** Opening Task material block **

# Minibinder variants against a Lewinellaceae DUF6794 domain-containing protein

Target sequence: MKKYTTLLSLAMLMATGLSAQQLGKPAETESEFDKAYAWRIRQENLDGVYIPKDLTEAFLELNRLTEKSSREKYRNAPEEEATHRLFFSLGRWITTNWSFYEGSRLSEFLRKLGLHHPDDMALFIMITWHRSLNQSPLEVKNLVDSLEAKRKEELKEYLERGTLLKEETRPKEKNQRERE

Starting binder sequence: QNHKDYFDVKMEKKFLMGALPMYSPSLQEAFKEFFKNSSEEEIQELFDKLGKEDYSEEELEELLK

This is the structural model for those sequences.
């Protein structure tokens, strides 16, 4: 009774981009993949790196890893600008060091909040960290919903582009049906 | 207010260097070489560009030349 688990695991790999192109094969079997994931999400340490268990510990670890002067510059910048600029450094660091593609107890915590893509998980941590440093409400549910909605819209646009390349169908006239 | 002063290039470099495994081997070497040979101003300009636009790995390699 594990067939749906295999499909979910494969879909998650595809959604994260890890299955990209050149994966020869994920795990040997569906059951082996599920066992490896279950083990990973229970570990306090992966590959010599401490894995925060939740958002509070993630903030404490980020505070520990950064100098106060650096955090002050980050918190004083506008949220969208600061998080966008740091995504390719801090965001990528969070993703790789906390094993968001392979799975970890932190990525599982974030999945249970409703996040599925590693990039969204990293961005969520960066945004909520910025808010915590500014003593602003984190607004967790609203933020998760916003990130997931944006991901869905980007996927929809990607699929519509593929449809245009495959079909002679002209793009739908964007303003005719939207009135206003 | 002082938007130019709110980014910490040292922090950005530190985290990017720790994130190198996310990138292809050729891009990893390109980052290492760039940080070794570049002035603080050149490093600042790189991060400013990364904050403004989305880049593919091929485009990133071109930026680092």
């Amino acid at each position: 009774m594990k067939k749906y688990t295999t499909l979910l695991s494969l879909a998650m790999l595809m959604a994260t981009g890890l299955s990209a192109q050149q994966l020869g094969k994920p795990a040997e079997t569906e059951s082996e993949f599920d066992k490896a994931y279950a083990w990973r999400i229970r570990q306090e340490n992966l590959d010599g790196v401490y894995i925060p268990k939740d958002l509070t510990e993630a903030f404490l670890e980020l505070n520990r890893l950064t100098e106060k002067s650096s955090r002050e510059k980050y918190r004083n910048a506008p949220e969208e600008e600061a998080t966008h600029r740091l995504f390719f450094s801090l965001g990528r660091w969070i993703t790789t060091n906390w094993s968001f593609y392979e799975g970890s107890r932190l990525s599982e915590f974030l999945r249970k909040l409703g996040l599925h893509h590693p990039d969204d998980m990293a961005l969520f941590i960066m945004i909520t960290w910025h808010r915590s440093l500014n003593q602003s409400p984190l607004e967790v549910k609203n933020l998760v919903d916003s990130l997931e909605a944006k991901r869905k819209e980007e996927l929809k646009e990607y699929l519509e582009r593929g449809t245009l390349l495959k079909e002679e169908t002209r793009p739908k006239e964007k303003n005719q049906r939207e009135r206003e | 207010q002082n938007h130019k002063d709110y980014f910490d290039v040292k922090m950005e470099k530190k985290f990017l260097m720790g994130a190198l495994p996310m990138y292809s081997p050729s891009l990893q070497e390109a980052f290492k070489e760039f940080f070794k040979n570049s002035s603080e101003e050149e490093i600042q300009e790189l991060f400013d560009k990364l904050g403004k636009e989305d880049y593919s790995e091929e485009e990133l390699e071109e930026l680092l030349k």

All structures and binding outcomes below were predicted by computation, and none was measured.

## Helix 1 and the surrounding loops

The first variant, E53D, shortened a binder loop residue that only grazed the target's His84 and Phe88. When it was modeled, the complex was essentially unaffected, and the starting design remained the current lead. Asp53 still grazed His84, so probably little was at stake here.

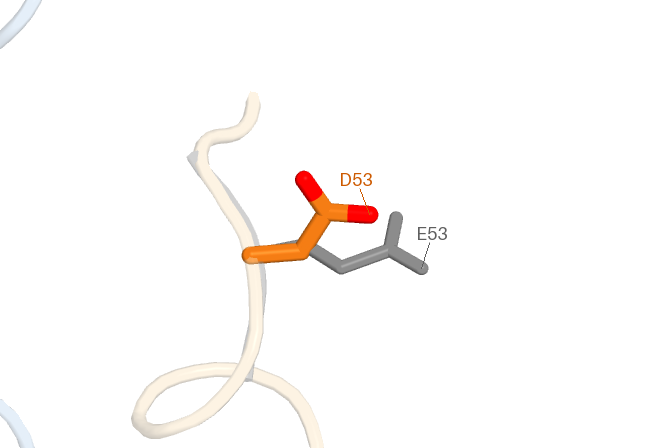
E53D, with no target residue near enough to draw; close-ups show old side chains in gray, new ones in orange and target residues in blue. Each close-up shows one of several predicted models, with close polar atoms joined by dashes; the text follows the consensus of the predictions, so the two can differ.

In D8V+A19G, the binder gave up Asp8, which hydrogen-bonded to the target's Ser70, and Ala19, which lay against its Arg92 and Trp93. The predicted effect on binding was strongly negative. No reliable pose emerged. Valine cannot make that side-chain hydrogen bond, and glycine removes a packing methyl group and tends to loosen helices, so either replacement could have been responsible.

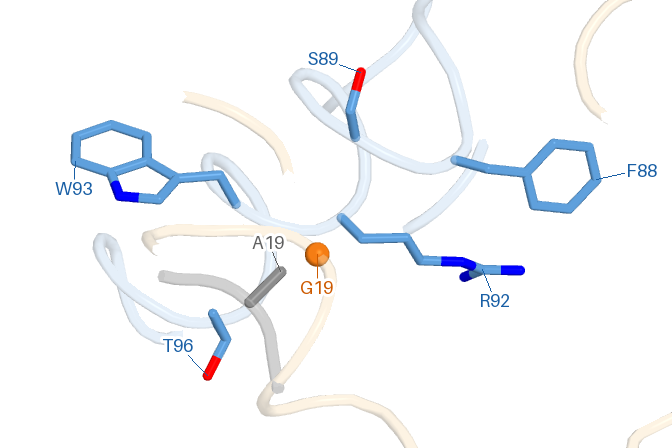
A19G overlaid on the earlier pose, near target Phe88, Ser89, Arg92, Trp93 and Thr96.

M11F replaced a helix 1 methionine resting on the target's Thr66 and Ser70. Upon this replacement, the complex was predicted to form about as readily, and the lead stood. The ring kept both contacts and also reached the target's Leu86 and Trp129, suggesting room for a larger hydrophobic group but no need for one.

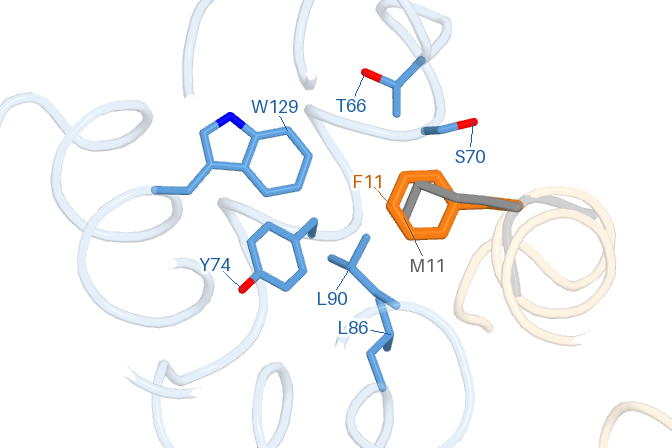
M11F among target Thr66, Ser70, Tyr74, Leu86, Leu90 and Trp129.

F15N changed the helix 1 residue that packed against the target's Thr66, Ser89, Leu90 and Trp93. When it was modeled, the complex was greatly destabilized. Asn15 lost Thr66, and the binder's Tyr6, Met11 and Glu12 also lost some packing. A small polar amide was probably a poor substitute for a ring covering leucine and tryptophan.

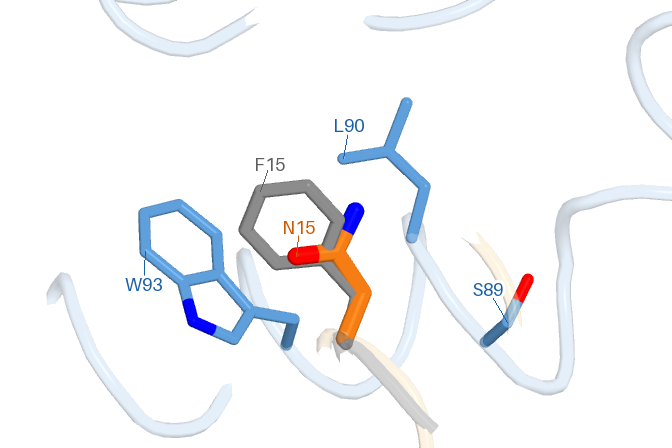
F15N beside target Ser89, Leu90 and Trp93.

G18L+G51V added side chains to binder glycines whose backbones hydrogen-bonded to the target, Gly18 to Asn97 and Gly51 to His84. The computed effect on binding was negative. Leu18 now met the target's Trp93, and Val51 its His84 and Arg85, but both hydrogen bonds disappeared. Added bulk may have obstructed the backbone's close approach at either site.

** Closing Task material block **

▸ **What to do**:
All that is wanted is an exact copy of the lines above from the one with "M11F among target" through the one with "F15N changed the", with both ends included.

▸ **Task output**:
M11F among target Thr66, Ser70, Tyr74, Leu86, Leu90 and Trp129.

F15N changed the helix 1 residue that packed against the target's Thr66, Ser89, Leu90 and Trp93. When it was modeled, the complex was greatly destabilized. Asn15 lost Thr66, and the binder's Tyr6, Met11 and Glu12 also lost some packing. A small polar amide was probably a poor substitute for a ring covering leucine and tryptophan.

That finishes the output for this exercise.